*** Input ***

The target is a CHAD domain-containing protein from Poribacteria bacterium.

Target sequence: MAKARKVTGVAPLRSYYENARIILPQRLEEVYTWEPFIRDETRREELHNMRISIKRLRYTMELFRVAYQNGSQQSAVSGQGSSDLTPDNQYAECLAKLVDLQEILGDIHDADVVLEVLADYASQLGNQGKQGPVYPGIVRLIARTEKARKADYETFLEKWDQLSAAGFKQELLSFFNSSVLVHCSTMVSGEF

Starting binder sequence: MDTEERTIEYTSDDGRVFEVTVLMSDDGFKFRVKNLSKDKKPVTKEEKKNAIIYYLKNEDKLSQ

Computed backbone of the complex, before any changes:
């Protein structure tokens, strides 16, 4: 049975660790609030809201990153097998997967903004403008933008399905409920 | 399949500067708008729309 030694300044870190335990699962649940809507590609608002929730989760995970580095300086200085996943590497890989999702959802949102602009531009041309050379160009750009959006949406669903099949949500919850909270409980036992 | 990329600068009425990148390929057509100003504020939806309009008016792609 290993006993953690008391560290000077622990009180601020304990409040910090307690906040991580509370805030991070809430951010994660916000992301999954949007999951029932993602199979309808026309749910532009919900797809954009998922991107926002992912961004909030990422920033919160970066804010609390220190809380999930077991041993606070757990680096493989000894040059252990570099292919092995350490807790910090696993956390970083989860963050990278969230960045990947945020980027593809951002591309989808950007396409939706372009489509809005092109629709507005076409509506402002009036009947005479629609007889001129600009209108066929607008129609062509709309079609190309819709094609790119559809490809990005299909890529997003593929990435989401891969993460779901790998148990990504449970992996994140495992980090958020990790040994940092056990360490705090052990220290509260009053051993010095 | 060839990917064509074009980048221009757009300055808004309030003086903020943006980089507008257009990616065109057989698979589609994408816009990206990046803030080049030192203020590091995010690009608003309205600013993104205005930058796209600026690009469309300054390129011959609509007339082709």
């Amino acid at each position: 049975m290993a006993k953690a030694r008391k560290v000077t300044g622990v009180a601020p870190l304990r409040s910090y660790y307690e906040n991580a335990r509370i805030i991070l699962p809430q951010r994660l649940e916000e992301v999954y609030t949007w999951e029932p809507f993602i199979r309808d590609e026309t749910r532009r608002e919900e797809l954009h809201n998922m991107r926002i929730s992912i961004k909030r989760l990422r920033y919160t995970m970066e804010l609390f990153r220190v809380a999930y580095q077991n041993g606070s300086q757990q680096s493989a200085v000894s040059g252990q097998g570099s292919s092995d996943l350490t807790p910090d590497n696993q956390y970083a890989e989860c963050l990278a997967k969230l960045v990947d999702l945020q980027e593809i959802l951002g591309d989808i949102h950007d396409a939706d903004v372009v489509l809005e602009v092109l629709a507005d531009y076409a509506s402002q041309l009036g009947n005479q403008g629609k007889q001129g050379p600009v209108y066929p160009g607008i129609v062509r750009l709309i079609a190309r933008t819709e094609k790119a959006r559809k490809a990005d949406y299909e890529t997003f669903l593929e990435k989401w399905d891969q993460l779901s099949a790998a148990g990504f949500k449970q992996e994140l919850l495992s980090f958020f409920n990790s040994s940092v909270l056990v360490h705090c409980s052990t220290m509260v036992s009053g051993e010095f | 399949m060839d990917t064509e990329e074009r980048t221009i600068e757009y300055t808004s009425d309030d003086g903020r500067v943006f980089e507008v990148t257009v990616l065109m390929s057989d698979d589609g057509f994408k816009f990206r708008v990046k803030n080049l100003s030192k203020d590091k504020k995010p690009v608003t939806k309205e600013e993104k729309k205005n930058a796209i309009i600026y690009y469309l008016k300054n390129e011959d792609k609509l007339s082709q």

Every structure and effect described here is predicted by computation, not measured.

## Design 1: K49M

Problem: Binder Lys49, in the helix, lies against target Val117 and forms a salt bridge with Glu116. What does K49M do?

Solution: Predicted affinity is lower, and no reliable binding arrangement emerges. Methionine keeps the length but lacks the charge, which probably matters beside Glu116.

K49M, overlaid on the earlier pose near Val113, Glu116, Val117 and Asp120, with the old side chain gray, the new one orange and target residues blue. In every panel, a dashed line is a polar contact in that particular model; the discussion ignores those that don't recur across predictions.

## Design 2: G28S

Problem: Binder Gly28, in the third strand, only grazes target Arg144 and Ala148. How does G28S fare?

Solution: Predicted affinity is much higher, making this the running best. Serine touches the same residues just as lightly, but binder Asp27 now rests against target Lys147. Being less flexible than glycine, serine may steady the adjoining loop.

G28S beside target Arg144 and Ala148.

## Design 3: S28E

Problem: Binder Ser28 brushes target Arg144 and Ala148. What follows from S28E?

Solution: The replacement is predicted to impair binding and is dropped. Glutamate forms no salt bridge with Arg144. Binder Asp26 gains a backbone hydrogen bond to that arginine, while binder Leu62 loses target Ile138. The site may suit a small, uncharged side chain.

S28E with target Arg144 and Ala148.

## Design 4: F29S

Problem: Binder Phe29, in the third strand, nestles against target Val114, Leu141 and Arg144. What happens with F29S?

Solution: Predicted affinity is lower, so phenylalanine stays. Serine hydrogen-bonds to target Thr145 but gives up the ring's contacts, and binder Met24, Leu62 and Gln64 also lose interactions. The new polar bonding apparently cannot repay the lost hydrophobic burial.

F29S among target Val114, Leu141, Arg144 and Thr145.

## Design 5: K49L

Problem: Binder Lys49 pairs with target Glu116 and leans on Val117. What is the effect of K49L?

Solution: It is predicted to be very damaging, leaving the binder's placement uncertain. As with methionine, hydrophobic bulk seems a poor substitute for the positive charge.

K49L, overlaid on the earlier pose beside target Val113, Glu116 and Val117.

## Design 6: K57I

*** End of Input ***

* _Task to complete_: Wherever the string "effect" appears in the data above, copy the line it sits in.

* _Written reply_:
Every structure and effect described here is predicted by computation, not measured.
Problem: Binder Lys49 pairs with target Glu116 and leans on Val117. What is the effect of K49L?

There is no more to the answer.